**The task**. Give the number of lines that contain "interaction" in the listing, and write nothing else.

**Task input**.
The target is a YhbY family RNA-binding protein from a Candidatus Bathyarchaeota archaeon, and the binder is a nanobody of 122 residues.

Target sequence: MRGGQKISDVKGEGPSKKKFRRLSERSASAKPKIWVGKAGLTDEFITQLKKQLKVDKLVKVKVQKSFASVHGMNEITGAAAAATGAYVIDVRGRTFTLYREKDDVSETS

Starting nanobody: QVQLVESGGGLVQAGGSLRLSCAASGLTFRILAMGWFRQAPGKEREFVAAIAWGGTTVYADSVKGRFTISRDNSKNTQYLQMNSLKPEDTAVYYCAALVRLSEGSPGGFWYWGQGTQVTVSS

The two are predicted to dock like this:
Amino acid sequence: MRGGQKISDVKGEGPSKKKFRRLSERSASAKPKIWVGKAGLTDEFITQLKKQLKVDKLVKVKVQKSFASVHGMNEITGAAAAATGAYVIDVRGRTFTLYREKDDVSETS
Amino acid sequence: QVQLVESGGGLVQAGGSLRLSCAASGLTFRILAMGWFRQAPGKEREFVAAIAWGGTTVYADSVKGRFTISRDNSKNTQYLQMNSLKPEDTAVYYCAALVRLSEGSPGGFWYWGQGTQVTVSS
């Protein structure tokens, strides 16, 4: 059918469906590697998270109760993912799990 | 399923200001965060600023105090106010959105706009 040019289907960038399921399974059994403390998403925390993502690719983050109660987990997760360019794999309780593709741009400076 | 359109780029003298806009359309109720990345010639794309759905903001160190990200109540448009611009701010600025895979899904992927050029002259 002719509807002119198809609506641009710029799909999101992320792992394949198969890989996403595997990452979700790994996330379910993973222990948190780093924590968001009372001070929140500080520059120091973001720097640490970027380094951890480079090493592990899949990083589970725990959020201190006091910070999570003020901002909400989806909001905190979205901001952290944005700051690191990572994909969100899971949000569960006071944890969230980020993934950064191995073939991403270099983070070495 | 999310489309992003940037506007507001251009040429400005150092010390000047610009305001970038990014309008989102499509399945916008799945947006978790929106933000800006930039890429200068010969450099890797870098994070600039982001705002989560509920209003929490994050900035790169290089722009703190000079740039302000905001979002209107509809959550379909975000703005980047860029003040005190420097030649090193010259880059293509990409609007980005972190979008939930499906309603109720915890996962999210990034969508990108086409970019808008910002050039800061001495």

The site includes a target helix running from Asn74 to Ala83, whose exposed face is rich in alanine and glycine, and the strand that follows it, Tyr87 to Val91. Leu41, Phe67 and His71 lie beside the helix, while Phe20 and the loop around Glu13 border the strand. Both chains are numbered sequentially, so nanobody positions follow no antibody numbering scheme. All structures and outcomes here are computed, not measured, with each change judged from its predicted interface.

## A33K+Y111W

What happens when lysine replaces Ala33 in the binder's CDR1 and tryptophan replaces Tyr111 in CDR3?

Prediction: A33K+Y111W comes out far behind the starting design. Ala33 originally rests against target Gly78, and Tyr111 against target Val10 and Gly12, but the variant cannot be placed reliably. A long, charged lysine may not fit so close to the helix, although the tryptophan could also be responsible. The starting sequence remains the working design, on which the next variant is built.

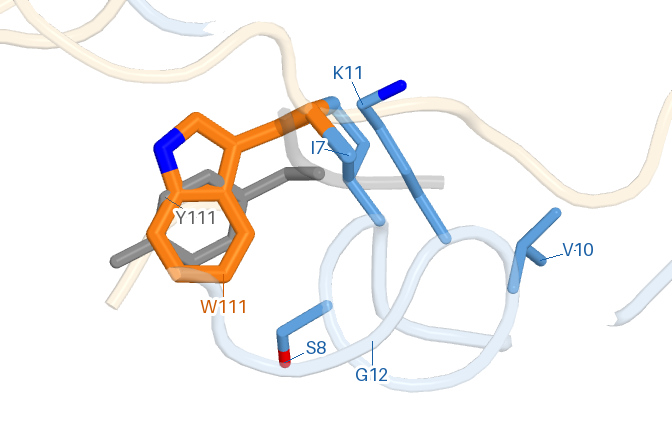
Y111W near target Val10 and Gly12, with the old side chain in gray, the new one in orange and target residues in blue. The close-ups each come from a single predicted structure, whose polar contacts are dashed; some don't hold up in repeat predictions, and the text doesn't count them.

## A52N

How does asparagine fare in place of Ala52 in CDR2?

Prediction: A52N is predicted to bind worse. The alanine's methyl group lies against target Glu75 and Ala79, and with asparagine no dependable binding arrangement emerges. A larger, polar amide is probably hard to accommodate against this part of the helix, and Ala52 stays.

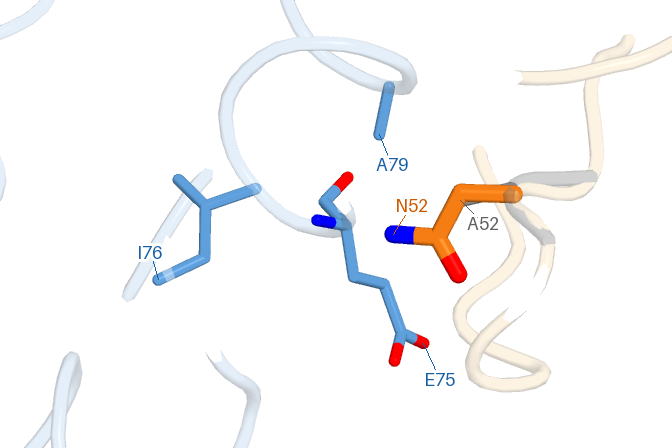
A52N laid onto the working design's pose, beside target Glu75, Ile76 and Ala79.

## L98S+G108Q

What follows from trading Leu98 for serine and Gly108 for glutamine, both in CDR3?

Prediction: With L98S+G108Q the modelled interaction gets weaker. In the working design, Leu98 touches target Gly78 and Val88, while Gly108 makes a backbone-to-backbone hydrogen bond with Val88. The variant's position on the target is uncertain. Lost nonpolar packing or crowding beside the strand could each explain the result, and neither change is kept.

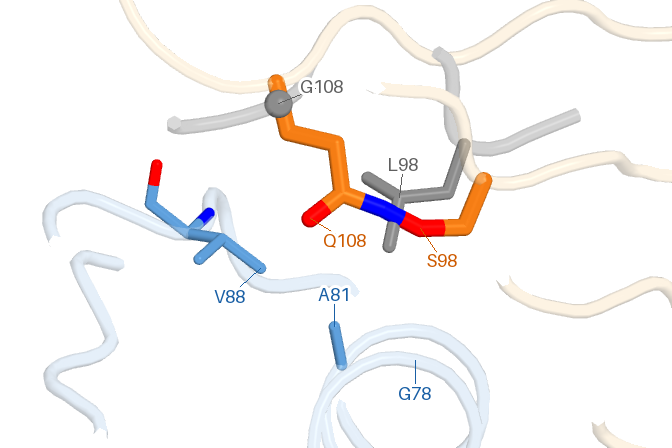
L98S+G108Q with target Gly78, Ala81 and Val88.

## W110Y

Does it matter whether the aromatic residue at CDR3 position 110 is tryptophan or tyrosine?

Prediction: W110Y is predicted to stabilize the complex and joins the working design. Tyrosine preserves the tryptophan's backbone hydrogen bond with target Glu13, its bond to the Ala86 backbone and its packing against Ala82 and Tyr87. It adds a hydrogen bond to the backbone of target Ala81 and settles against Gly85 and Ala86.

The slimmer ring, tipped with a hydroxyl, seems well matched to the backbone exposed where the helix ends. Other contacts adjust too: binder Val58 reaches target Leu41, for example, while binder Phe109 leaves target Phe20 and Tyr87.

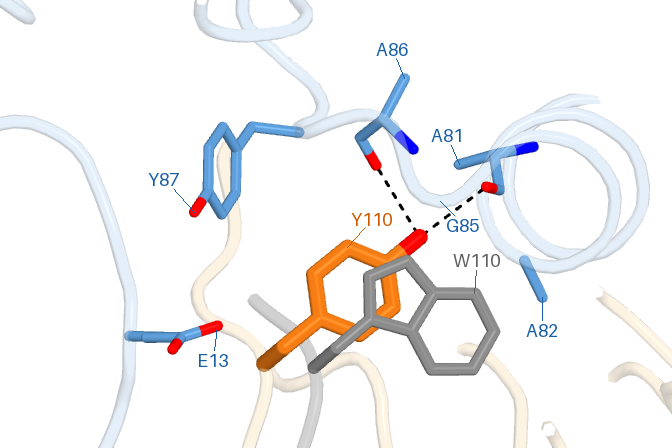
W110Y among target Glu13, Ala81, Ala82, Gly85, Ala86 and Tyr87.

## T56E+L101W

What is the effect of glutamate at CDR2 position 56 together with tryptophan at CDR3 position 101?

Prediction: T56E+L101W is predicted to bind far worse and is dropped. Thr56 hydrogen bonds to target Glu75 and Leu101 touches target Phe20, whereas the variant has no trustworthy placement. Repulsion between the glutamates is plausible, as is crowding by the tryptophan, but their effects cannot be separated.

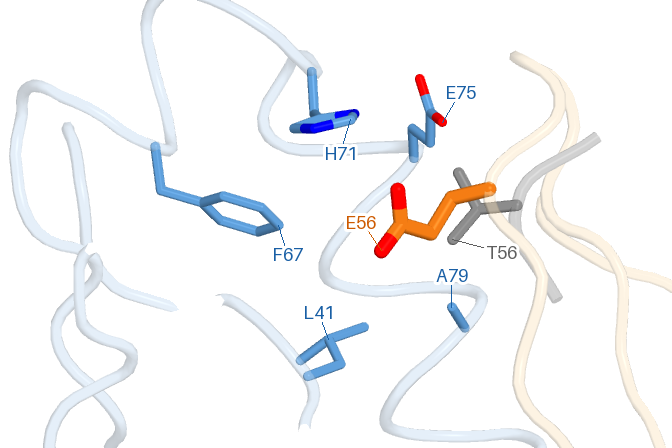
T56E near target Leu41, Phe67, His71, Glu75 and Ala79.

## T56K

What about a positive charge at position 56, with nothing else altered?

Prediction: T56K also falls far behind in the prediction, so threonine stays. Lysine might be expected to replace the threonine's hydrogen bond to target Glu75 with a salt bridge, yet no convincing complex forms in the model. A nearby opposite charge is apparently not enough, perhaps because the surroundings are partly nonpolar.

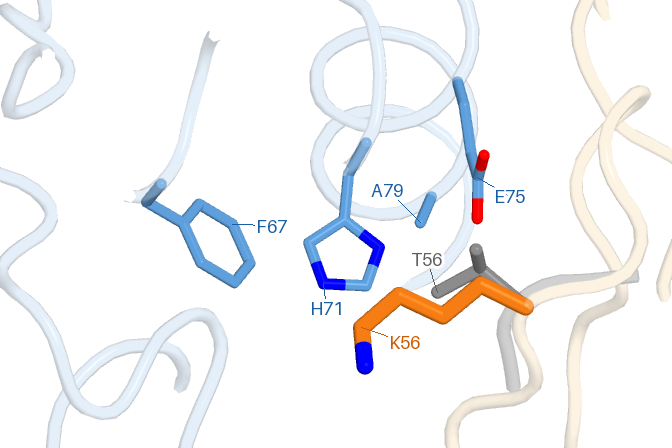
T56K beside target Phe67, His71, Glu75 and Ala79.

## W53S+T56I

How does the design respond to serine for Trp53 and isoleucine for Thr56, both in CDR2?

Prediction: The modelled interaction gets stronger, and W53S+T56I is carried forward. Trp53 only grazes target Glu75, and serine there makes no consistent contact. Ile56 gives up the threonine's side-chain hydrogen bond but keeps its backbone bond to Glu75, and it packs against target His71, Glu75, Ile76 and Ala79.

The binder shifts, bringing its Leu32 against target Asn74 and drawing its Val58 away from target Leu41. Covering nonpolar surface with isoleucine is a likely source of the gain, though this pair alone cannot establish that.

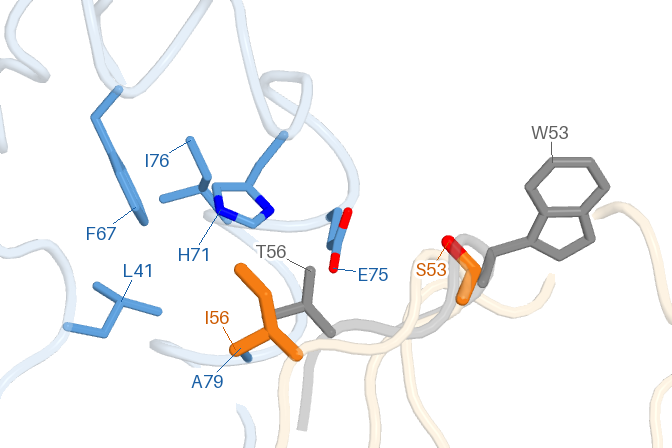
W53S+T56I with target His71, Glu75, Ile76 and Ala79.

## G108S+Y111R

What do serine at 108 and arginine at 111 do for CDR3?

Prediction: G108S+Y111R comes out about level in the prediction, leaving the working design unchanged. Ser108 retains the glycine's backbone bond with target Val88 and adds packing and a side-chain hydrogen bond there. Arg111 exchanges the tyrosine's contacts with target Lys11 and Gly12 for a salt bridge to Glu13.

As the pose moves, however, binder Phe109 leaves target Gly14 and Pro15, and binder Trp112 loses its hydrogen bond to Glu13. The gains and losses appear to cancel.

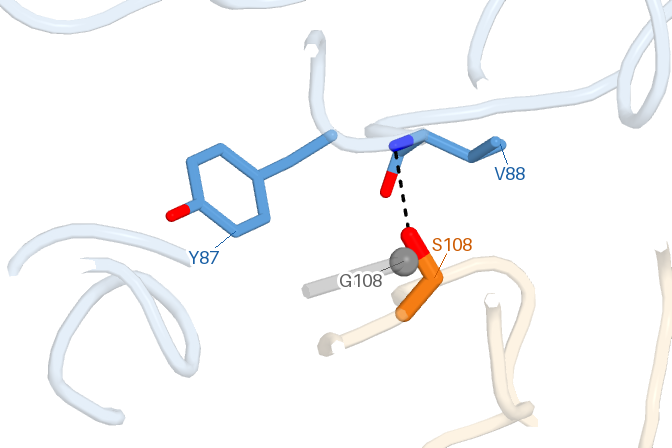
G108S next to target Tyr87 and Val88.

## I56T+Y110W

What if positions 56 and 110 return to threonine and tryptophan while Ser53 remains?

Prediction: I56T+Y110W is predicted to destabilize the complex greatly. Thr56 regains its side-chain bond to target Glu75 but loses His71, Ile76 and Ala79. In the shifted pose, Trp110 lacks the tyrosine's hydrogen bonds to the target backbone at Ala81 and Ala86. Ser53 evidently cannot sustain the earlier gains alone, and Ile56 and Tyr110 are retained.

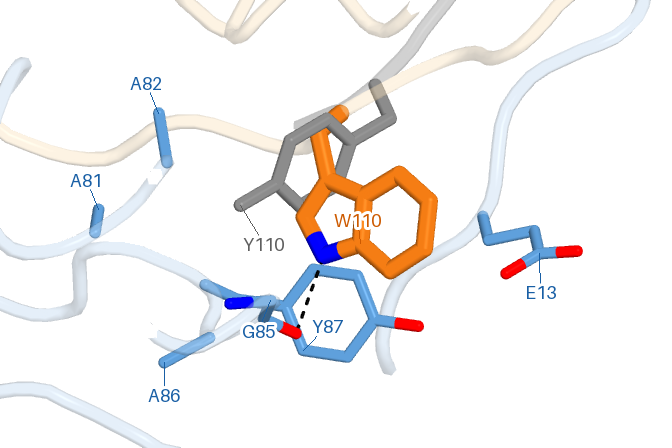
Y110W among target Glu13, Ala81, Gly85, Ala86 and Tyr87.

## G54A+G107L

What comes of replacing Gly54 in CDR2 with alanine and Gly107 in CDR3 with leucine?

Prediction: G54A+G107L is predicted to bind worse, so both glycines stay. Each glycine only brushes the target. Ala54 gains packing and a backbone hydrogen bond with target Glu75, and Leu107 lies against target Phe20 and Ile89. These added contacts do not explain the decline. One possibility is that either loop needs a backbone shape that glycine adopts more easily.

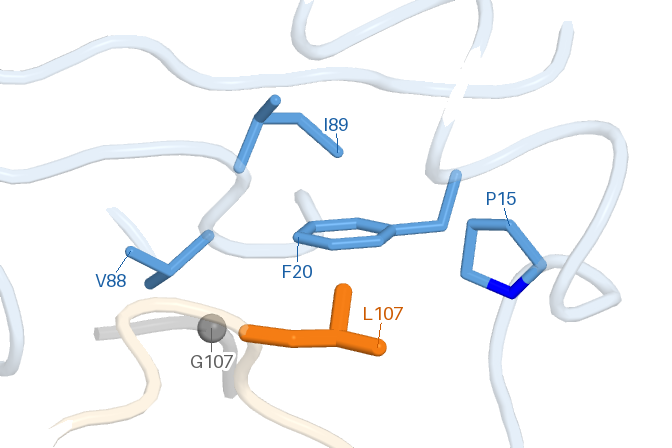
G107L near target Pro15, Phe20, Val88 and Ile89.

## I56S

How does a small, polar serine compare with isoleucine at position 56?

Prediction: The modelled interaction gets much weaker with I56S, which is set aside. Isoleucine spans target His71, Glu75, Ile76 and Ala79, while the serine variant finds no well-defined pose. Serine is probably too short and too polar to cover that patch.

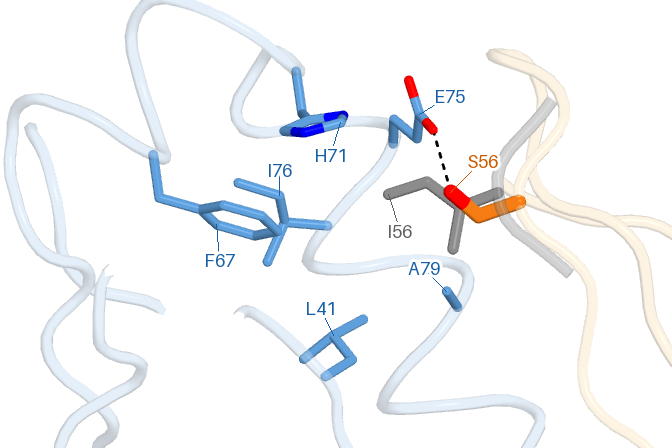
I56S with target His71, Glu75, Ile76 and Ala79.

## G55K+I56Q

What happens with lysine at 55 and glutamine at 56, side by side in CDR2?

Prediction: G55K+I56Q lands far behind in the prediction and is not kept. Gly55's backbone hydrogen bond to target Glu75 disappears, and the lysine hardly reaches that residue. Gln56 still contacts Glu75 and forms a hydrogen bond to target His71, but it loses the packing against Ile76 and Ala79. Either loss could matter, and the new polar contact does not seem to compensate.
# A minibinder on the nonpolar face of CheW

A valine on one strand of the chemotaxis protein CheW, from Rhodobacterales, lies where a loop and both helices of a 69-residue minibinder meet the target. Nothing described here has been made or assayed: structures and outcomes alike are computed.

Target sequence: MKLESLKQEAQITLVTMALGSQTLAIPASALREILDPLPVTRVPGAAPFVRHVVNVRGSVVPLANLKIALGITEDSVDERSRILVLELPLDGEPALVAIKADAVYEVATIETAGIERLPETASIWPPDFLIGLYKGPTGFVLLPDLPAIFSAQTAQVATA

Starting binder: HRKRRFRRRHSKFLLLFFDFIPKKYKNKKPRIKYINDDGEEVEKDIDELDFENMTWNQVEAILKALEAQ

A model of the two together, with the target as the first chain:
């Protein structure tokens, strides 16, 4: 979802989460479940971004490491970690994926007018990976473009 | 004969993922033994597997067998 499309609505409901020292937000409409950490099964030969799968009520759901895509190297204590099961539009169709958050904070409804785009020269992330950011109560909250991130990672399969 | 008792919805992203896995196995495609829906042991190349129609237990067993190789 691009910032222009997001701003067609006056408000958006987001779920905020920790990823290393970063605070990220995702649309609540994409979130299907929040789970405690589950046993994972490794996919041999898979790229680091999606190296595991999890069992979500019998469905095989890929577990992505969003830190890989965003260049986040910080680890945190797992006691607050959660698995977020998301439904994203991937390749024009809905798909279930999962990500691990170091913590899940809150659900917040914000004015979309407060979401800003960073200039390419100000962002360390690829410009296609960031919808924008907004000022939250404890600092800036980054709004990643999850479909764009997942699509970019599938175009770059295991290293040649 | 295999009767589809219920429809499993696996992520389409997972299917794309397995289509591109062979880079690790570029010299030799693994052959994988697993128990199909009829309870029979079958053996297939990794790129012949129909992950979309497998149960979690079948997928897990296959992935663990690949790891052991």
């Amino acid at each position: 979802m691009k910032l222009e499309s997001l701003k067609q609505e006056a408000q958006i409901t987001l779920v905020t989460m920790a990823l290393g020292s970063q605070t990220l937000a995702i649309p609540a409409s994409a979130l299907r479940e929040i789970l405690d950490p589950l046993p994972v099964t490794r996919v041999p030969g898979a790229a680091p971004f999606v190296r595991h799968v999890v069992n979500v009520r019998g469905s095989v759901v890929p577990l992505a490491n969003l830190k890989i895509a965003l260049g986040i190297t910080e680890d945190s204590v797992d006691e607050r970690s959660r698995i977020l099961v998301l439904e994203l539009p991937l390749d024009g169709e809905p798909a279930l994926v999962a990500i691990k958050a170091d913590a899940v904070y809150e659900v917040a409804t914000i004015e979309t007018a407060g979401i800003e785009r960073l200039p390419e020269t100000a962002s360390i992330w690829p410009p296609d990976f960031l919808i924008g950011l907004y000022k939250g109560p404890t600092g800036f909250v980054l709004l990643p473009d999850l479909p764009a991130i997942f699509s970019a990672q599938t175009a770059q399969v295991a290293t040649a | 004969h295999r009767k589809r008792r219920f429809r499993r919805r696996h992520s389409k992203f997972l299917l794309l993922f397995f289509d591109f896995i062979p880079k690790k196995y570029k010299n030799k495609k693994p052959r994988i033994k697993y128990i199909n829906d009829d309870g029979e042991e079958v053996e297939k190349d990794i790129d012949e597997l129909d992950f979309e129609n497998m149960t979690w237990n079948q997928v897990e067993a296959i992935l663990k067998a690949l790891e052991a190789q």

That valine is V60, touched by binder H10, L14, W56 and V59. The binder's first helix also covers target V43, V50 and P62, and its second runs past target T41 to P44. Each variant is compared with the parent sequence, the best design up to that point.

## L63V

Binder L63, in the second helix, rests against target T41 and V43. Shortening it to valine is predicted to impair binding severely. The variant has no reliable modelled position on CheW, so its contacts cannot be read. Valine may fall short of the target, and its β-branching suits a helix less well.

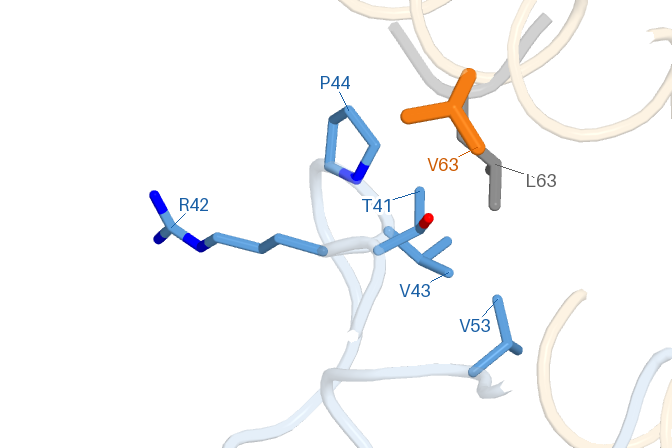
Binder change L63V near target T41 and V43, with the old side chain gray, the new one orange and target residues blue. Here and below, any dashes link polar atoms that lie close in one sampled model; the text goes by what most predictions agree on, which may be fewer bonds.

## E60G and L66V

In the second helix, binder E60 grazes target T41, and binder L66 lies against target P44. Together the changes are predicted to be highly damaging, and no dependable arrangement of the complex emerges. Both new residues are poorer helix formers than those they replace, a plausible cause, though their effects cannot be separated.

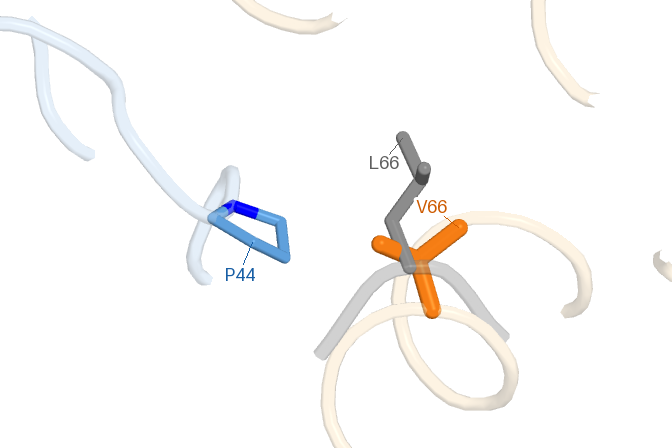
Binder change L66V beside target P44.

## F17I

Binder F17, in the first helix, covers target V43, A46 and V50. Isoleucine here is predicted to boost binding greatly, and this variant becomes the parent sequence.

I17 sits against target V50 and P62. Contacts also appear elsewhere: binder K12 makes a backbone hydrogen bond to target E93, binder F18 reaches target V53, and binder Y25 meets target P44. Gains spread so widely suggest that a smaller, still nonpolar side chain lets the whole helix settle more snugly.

**Your solution**. 3